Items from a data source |
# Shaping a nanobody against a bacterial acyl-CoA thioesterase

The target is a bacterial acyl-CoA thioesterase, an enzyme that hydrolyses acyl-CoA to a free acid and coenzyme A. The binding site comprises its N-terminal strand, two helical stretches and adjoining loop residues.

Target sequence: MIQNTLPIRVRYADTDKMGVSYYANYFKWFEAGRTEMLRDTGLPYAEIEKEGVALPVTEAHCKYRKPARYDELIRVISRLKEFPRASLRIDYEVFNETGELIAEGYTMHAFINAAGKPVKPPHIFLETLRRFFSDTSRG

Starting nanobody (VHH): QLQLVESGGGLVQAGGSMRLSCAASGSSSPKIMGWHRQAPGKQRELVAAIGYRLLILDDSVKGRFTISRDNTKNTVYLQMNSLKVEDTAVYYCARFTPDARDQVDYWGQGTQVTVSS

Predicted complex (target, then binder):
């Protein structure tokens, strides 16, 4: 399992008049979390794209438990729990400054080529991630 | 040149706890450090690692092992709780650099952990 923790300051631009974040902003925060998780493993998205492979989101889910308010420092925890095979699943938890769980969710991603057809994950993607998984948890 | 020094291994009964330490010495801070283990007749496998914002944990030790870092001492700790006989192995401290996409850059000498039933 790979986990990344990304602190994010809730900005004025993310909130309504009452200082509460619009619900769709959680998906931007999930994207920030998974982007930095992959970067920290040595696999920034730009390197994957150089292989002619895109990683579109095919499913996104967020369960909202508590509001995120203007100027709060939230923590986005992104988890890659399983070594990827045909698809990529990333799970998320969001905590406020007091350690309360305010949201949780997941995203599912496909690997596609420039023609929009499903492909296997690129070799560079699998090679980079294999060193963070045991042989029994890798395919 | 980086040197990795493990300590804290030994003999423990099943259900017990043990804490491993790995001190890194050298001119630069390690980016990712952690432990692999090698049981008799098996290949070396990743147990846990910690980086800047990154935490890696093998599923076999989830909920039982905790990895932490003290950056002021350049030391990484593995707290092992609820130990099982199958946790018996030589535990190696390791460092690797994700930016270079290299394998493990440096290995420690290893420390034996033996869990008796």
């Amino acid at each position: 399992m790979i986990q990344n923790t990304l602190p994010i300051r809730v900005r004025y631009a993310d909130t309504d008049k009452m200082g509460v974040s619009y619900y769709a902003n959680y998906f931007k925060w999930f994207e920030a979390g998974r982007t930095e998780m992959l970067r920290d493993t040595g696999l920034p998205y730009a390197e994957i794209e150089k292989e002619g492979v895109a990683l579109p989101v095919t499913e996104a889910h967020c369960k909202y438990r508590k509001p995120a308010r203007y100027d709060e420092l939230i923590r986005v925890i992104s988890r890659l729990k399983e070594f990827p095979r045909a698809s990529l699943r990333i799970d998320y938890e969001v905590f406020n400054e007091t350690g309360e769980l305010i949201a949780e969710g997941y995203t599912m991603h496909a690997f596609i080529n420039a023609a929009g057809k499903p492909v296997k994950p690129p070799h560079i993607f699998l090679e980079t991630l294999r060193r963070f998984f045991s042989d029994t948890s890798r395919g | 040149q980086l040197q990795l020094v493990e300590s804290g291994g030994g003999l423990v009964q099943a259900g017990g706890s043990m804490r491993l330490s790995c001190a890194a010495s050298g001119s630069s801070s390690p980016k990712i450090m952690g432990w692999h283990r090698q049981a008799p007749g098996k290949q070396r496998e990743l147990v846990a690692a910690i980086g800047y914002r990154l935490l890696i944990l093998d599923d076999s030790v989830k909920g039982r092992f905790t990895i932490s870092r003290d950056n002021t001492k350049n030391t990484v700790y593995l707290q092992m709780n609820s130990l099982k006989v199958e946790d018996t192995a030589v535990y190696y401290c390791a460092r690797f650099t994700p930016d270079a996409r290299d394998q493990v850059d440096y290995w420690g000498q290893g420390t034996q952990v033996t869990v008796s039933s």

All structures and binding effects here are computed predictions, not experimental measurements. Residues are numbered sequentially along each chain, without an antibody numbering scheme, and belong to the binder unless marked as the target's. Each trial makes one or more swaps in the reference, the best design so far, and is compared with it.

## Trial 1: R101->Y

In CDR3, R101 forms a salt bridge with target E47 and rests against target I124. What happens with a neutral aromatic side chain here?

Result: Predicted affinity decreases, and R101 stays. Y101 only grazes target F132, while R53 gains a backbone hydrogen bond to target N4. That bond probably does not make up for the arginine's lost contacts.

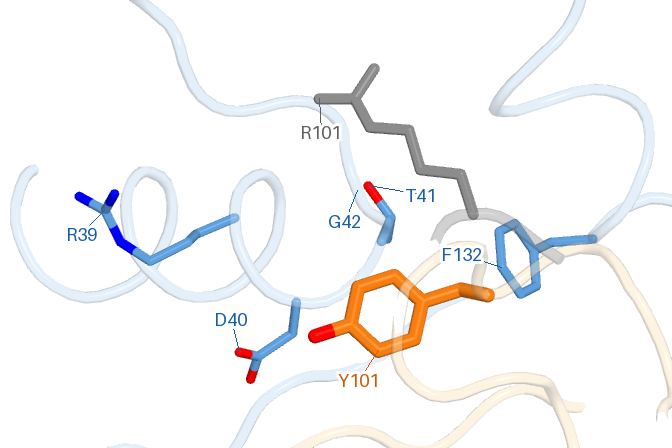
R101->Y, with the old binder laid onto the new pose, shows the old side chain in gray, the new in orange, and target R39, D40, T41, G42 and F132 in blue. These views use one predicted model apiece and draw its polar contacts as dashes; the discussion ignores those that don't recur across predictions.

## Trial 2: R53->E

YOUR GOAL | Each line of the records is to be reproduced exactly, and each picture dropped.

SOLUTION |
# Shaping a nanobody against a bacterial acyl-CoA thioesterase

The target is a bacterial acyl-CoA thioesterase, an enzyme that hydrolyses acyl-CoA to a free acid and coenzyme A. The binding site comprises its N-terminal strand, two helical stretches and adjoining loop residues.

Target sequence: MIQNTLPIRVRYADTDKMGVSYYANYFKWFEAGRTEMLRDTGLPYAEIEKEGVALPVTEAHCKYRKPARYDELIRVISRLKEFPRASLRIDYEVFNETGELIAEGYTMHAFINAAGKPVKPPHIFLETLRRFFSDTSRG

Starting nanobody (VHH): QLQLVESGGGLVQAGGSMRLSCAASGSSSPKIMGWHRQAPGKQRELVAAIGYRLLILDDSVKGRFTISRDNTKNTVYLQMNSLKVEDTAVYYCARFTPDARDQVDYWGQGTQVTVSS

Predicted complex (target, then binder):
């Protein structure tokens, strides 16, 4: 399992008049979390794209438990729990400054080529991630 | 040149706890450090690692092992709780650099952990 923790300051631009974040902003925060998780493993998205492979989101889910308010420092925890095979699943938890769980969710991603057809994950993607998984948890 | 020094291994009964330490010495801070283990007749496998914002944990030790870092001492700790006989192995401290996409850059000498039933 790979986990990344990304602190994010809730900005004025993310909130309504009452200082509460619009619900769709959680998906931007999930994207920030998974982007930095992959970067920290040595696999920034730009390197994957150089292989002619895109990683579109095919499913996104967020369960909202508590509001995120203007100027709060939230923590986005992104988890890659399983070594990827045909698809990529990333799970998320969001905590406020007091350690309360305010949201949780997941995203599912496909690997596609420039023609929009499903492909296997690129070799560079699998090679980079294999060193963070045991042989029994890798395919 | 980086040197990795493990300590804290030994003999423990099943259900017990043990804490491993790995001190890194050298001119630069390690980016990712952690432990692999090698049981008799098996290949070396990743147990846990910690980086800047990154935490890696093998599923076999989830909920039982905790990895932490003290950056002021350049030391990484593995707290092992609820130990099982199958946790018996030589535990190696390791460092690797994700930016270079290299394998493990440096290995420690290893420390034996033996869990008796």
């Amino acid at each position: 399992m790979i986990q990344n923790t990304l602190p994010i300051r809730v900005r004025y631009a993310d909130t309504d008049k009452m200082g509460v974040s619009y619900y769709a902003n959680y998906f931007k925060w999930f994207e920030a979390g998974r982007t930095e998780m992959l970067r920290d493993t040595g696999l920034p998205y730009a390197e994957i794209e150089k292989e002619g492979v895109a990683l579109p989101v095919t499913e996104a889910h967020c369960k909202y438990r508590k509001p995120a308010r203007y100027d709060e420092l939230i923590r986005v925890i992104s988890r890659l729990k399983e070594f990827p095979r045909a698809s990529l699943r990333i799970d998320y938890e969001v905590f406020n400054e007091t350690g309360e769980l305010i949201a949780e969710g997941y995203t599912m991603h496909a690997f596609i080529n420039a023609a929009g057809k499903p492909v296997k994950p690129p070799h560079i993607f699998l090679e980079t991630l294999r060193r963070f998984f045991s042989d029994t948890s890798r395919g | 040149q980086l040197q990795l020094v493990e300590s804290g291994g030994g003999l423990v009964q099943a259900g017990g706890s043990m804490r491993l330490s790995c001190a890194a010495s050298g001119s630069s801070s390690p980016k990712i450090m952690g432990w692999h283990r090698q049981a008799p007749g098996k290949q070396r496998e990743l147990v846990a690692a910690i980086g800047y914002r990154l935490l890696i944990l093998d599923d076999s030790v989830k909920g039982r092992f905790t990895i932490s870092r003290d950056n002021t001492k350049n030391t990484v700790y593995l707290q092992m709780n609820s130990l099982k006989v199958e946790d018996t192995a030589v535990y190696y401290c390791a460092r690797f650099t994700p930016d270079a996409r290299d394998q493990v850059d440096y290995w420690g000498q290893g420390t034996q952990v033996t869990v008796s039933s």

All structures and binding effects here are computed predictions, not experimental measurements. Residues are numbered sequentially along each chain, without an antibody numbering scheme, and belong to the binder unless marked as the target's. Each trial makes one or more swaps in the reference, the best design so far, and is compared with it.

## Trial 1: R101->Y

In CDR3, R101 forms a salt bridge with target E47 and rests against target I124. What happens with a neutral aromatic side chain here?

Result: Predicted affinity decreases, and R101 stays. Y101 only grazes target F132, while R53 gains a backbone hydrogen bond to target N4. That bond probably does not make up for the arginine's lost contacts.

R101->Y, with the old binder laid onto the new pose, shows the old side chain in gray, the new in orange, and target R39, D40, T41, G42 and F132 in blue. These views use one predicted model apiece and draw its polar contacts as dashes; the discussion ignores those that don't recur across predictions.

## Trial 2: R53->E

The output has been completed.